- Logo of the Specialist Cadet School

Location
- Pasir Laba Camp Singapore
- Coordinates: 1°20′3.86″N 103°40′17.40″E﻿ / ﻿1.3344056°N 103.6715000°E

Information
- Former name: School of Section Leaders (SSL); School of Infantry Section Leaders (SISL); SAF Infantry Non-Commissioned Officers' School (SAFINCOS); School of Infantry Specialists (SISPEC);
- Type: Military training centre
- Motto: "With Pride We Lead"
- Established: 1 October 1970; 55 years ago
- Authority: Singapore Armed Forces
- Website: official website

= Specialist Cadet School =

Military training centre for non-commissioned officers in Singapore

The Specialist Cadet School (SCS, 见习士官学府, Sekolah Kadet Pakar, நிபுைத்துவ பயிற்சி அதிகாரிப் பள்ளி) is the military training centre for the Singapore Armed Forces' specialists, the equivalent of non-commissioned officers (NCOs) in other countries' armed forces. Made up of twelve companies divided into three schools (SCS I, SCS II, and SCS III), it is located in Pasir Laba Camp in the Western Water Catchment.

The three schools, along with the SAFWOS Leadership School (SAFWOS) and Specialist and Warrant Officer Advanced School (SWAS), form the Specialist and Warrant Officer Institute (SWI).

==History==
The Specialist Cadet School has its origins in 1966 when NCOs in the Singapore Armed Forces were selected to serve as the first batch of instructors in the School of Section Leaders (SSL) of SAFTI Military Institute. As the Singapore Armed Forces expanded, the School of Infantry Section Leaders (SISL) was established on 1 October 1970 with a 21-week training course for NCOs. In 1979, after the military training system underwent a restructuring, high-performing SISL trainees were selected to undergo further training at the Officer Cadet School to become officers.

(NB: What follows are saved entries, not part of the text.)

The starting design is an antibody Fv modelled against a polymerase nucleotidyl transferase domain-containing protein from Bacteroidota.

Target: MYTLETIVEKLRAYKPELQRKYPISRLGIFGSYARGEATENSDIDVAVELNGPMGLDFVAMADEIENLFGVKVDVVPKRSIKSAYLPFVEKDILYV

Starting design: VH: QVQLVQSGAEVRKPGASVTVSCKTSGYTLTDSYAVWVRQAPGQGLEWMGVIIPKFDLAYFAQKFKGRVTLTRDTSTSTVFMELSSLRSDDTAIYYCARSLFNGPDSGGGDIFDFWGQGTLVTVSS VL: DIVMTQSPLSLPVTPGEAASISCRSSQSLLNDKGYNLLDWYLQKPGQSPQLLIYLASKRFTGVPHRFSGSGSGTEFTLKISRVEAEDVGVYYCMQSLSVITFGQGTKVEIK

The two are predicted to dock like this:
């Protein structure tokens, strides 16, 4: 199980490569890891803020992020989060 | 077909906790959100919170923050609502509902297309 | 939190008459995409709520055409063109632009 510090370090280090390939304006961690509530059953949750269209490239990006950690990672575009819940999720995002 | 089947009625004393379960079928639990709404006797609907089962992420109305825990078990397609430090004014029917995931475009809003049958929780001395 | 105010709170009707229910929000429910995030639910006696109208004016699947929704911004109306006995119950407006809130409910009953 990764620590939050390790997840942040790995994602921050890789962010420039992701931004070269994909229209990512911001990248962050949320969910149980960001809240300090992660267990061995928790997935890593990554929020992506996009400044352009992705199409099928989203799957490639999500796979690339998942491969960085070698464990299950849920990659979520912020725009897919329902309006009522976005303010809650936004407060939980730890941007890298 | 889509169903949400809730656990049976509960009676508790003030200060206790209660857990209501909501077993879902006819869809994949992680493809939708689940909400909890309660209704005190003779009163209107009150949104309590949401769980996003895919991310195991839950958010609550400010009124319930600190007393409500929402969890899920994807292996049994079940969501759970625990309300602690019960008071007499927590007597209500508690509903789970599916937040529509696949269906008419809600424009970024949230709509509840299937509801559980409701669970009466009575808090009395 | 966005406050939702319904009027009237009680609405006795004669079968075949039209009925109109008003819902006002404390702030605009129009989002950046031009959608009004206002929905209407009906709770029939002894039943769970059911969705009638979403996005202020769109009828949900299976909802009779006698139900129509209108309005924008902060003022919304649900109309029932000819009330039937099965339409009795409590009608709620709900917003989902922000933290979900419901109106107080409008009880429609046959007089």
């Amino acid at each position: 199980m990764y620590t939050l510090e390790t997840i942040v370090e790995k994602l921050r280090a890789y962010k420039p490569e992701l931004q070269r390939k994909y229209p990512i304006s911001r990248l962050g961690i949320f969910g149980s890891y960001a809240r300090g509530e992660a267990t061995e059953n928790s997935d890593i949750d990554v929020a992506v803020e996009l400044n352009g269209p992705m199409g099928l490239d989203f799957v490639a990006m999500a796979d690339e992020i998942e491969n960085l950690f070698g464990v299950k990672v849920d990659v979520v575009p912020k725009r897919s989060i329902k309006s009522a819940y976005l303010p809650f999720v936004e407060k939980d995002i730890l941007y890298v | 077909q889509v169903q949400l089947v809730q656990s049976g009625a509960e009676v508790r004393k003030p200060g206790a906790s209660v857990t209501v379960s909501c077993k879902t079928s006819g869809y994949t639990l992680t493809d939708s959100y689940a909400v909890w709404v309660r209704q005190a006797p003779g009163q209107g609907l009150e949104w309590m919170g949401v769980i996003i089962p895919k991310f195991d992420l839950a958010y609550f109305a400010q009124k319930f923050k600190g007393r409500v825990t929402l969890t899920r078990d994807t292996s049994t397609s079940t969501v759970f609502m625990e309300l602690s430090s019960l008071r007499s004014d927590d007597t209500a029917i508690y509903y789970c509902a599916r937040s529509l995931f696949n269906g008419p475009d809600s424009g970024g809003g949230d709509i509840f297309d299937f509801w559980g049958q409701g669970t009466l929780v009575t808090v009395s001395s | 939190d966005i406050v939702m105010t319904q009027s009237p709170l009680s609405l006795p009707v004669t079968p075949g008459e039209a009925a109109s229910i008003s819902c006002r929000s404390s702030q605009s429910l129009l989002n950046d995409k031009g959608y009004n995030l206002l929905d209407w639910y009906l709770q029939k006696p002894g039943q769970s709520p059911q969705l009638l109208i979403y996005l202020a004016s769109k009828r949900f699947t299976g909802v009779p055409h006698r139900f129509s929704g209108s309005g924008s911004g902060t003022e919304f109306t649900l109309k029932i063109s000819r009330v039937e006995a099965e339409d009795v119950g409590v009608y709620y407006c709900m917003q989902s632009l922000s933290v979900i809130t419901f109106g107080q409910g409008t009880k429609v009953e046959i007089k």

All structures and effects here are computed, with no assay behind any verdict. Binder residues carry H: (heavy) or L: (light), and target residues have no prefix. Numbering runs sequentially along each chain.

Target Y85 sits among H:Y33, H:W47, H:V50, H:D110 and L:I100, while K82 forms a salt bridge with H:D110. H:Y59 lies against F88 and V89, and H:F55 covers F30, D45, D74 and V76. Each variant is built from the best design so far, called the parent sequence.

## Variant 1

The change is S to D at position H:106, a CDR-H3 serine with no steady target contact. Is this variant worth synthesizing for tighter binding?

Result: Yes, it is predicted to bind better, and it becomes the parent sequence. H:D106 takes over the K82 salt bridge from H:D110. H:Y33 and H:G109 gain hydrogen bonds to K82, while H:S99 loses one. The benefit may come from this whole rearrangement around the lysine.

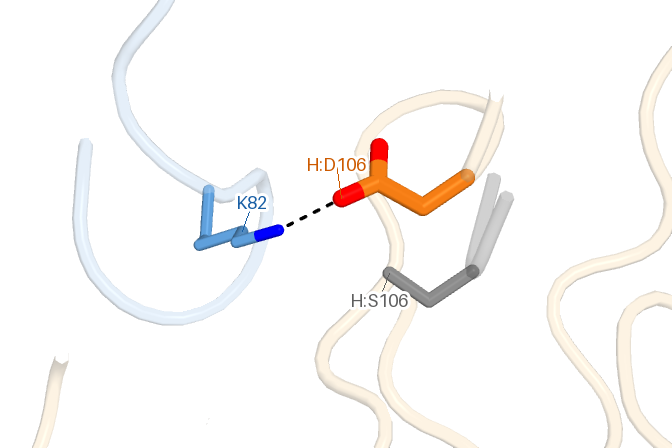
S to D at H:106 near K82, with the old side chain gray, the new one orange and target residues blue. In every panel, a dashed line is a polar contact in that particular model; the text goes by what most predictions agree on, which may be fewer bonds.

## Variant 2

In 1980, HQ Infantry took control of SISL from SAFTI and shortened the training course from 21 weeks to 12 weeks. On 22 June 1981, SISL was restructured to have five companies (Alpha, Bravo, Charlie, Delta and Echo) and the Advanced Specialists Training Wing (ASTW). On 1 May 1982, SISL was renamed SAF Infantry Non-Commissioned Officers' School (SAFINCOS) and started conducting the Basic Infantry Section Leader Courses along with other advanced courses such as the Platoon Sergeant Course, Infantry Senior NCO Course, and the Reserve Infantry Senior NCO Course. In 1989, SAFINCOS took in its first batch of female trainees.

In 1992, SAFINCOS was renamed School of Infantry Specialists (SISPEC). It relocated from Pasir Laba Camp to Pulau Tekong in 1999, and the SISPEC compound at Rocky Hill Camp on Pulau Tekong was officially opened on 17 August 2000 by Major-General Ng Yat Chung, the Chief of Army. In 2003, SISPEC achieved ISO 9002 for the management of its Advanced and Basic Section Leader Courses. In 2006, SISPEC moved back to its new compound in Pasir Laba Camp. On 22 December 2008, the Singapore Armed Forces introduced a new rank, Specialist Cadet (SCT), specifically for specialist trainees at SISPEC.

In 2010, SISPEC was renamed Specialist Cadet School (SCS) and divided into three schools – SCS I, SCS II and SCS III – under the Specialist and Warrant Officer Institute (SWI), which also manages the SAFWOS Leadership School (SAFWOS) and Specialist and Warrant Officer Advanced School (SWAS).

==Training==
SCS trainees start their training with a Foundation Term, during which they acquire infantry skills and knowledge to lead an infantry section. They complete a 12 km route march while completing challenges related to the skills they learnt in the past 8 weeks in Full Battle Order at the end of the Foundation Term.

After completing the Foundation Term, trainees who are selected to serve in the Infantry and Guards formations remain in SCS to continue with the Infantry/Guards Professional Term, while those selected to serve in other formations (e.g. Armour, Artillery, Combat Engineers, Medical Corps, Signals) are posted to their respective formations to continue their Professional Terms there.

Upon completion of the Professional Term, all the trainees undergo an eight-day Combined Arms Term in SCS and mark the end of their training with a graduation parade, during which they receive the rank of Third Sergeant. They are then posted to their respective units.